The Riverside Wildlife Area, managed by the Oregon Department of Fish and Wildlife, is along the Malheur River canyon near Riverside. Encompassing 3798 acre, it provides public access to fishing, hunting, and wildlife viewing in a remote area that is otherwise privately owned.

Riverside post office was established in 1889, with Teresa E. McRae as postmaster. The office, with a ZIP code of 97917, was discontinued in 2008.

==Climate==
Riverside has a steppe climate (BSk) according to the Köppen climate classification system.
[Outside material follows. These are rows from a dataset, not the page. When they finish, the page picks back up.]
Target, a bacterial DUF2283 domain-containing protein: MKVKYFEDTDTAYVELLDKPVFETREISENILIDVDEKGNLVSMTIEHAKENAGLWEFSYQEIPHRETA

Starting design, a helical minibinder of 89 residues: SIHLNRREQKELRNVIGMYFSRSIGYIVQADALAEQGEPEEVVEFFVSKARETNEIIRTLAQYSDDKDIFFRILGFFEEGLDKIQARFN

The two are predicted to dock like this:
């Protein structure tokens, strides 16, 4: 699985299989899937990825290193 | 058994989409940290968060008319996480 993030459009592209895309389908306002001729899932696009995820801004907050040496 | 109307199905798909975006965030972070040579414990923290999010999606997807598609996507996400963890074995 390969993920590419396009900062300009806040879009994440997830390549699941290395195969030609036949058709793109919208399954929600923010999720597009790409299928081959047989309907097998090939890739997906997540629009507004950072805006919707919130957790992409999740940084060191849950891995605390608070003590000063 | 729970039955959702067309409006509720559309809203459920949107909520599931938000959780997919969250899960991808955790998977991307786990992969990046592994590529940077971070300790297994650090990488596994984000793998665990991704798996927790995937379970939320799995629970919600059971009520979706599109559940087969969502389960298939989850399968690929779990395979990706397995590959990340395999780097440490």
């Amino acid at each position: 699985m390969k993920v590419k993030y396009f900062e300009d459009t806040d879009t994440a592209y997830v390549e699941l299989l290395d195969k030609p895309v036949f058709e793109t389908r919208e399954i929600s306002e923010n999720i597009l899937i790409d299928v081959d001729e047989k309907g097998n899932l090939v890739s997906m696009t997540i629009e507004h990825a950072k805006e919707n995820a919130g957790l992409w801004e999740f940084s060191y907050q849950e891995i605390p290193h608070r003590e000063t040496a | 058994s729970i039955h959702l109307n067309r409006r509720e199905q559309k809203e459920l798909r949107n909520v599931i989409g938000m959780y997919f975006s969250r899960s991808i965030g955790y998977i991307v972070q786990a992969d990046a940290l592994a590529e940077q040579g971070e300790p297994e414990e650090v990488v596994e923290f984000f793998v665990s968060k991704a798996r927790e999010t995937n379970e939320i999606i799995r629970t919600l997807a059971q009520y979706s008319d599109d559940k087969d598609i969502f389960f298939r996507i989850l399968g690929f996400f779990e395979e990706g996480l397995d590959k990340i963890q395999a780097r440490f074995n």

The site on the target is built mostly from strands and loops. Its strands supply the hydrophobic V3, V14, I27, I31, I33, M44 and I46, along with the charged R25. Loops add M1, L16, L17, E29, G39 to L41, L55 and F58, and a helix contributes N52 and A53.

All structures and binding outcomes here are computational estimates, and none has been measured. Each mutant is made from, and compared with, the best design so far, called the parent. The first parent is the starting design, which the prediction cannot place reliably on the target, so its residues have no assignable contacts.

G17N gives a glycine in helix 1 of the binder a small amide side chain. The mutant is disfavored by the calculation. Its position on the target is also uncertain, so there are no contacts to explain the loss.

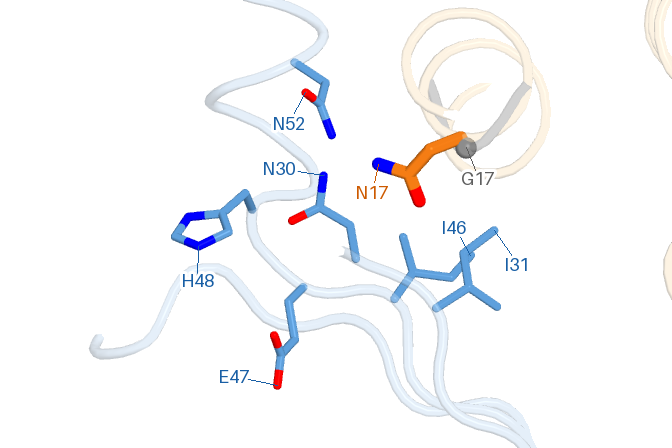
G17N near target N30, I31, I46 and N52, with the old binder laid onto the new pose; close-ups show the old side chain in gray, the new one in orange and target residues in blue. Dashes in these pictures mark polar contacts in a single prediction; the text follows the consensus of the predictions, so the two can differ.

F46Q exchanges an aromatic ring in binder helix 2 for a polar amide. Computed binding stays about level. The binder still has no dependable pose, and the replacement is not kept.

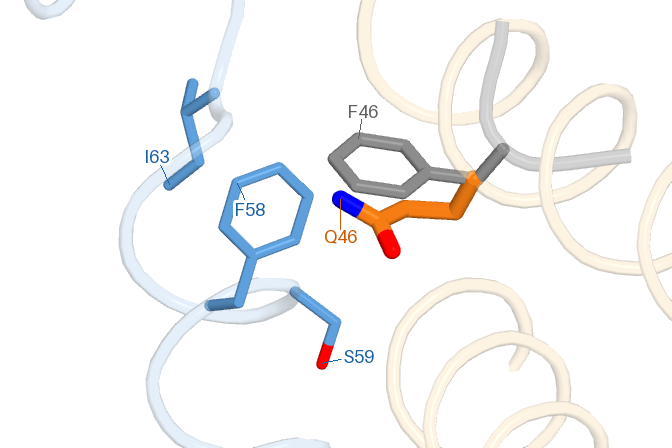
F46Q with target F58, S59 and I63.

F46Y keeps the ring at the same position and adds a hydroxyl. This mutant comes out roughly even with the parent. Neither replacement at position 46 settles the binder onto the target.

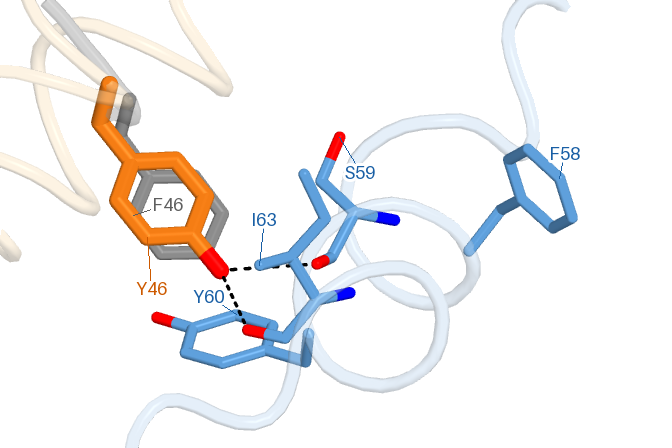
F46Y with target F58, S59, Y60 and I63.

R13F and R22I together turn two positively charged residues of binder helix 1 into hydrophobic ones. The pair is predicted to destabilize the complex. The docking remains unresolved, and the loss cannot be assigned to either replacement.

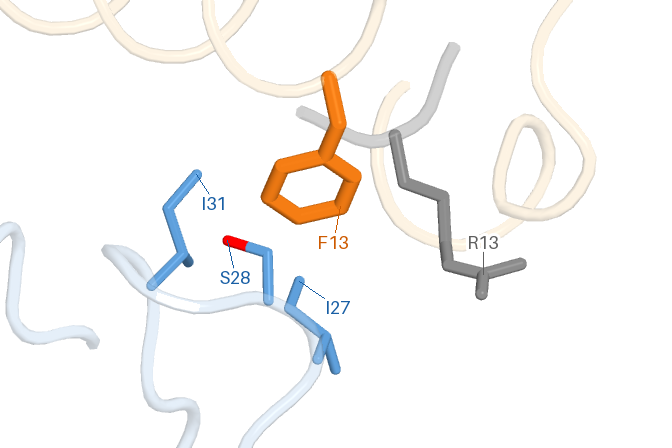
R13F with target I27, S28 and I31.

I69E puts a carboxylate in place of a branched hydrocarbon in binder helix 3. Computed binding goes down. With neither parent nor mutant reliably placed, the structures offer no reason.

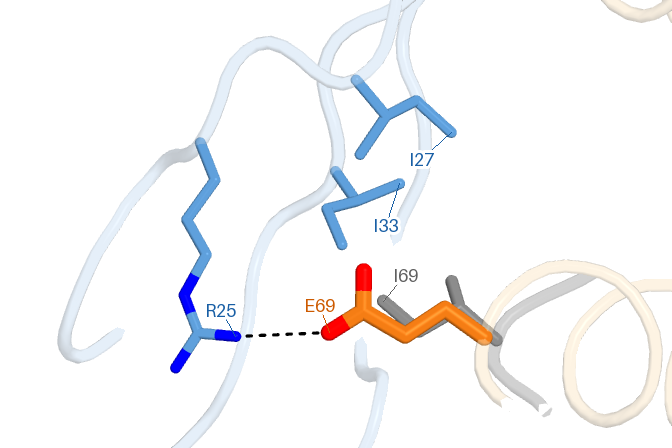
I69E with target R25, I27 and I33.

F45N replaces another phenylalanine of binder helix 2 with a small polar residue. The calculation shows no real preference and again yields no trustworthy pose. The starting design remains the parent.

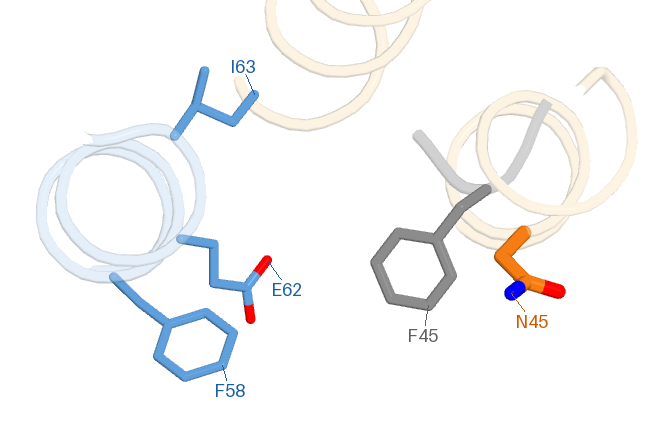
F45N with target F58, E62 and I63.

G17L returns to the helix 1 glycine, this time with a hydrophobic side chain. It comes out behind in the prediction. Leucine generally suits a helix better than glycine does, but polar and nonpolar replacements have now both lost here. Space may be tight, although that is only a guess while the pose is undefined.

Climate data for Riverside, Oregon, 1991–2020 normals, extremes 1897–2012
| Month | Jan | Feb | Mar | Apr | May | Jun | Jul | Aug | Sep | Oct | Nov | Dec | Year |
| Record high °F (°C) | 65 (18) | 71 (22) | 78 (26) | 92 (33) | 102 (39) | 106 (41) | 111 (44) | 108 (42) | 100 (38) | 93 (34) | 82 (28) | 68 (20) | 111 (44) |
| Mean maximum °F (°C) | 51.8 (11.0) | 57.8 (14.3) | 70.7 (21.5) | 80.7 (27.1) | 89.4 (31.9) | 96.6 (35.9) | 102.4 (39.1) | 99.9 (37.7) | 93.6 (34.2) | 81.6 (27.6) | 65.8 (18.8) | 52.4 (11.3) | 103.1 (39.5) |
| Mean daily maximum °F (°C) | 39.7 (4.3) | 46.5 (8.1) | 56.7 (13.7) | 63.6 (17.6) | 72.6 (22.6) | 81.8 (27.7) | 92.7 (33.7) | 90.5 (32.5) | 81.7 (27.6) | 66.6 (19.2) | 49.0 (9.4) | 39.1 (3.9) | 65.0 (18.4) |
| Daily mean °F (°C) | 30.5 (−0.8) | 34.4 (1.3) | 41.9 (5.5) | 46.9 (8.3) | 54.9 (12.7) | 62.4 (16.9) | 70.7 (21.5) | 67.9 (19.9) | 59.3 (15.2) | 47.8 (8.8) | 36.2 (2.3) | 29.7 (−1.3) | 48.6 (9.2) |
| Mean daily minimum °F (°C) | 21.2 (−6.0) | 22.4 (−5.3) | 27.1 (−2.7) | 30.3 (−0.9) | 37.1 (2.8) | 43.0 (6.1) | 48.7 (9.3) | 45.4 (7.4) | 36.9 (2.7) | 28.9 (−1.7) | 23.4 (−4.8) | 20.2 (−6.6) | 32.0 (0.0) |
| Mean minimum °F (°C) | 0.8 (−17.3) | 3.9 (−15.6) | 13.4 (−10.3) | 16.7 (−8.5) | 22.1 (−5.5) | 30.7 (−0.7) | 36.8 (2.7) | 34.8 (1.6) | 23.4 (−4.8) | 14.1 (−9.9) | 7.7 (−13.5) | −1.5 (−18.6) | −9.1 (−22.8) |
| Record low °F (°C) | −44 (−42) | −36 (−38) | −12 (−24) | 8 (−13) | 10 (−12) | 20 (−7) | 23 (−5) | 16 (−9) | 10 (−12) | −4 (−20) | −9 (−23) | −53 (−47) | −53 (−47) |
| Average precipitation inches (mm) | 1.02 (26) | 0.82 (21) | 1.04 (26) | 0.87 (22) | 1.32 (34) | 0.77 (20) | 0.47 (12) | 0.32 (8.1) | 0.37 (9.4) | 0.61 (15) | 1.08 (27) | 1.38 (35) | 10.07 (255.5) |
| Average precipitation days (≥ 0.01 in) | 6.7 | 5.7 | 7.4 | 7.3 | 7.1 | 5.0 | 2.6 | 2.2 | 2.4 | 4.0 | 7.7 | 7.5 | 65.6 |
Source 1: NOAA (precip/precip days, mean maxima/minima 1981–2010)
Source 2: National Weather Service

==Education==
The community is in Juntura School District 12, based in Juntura.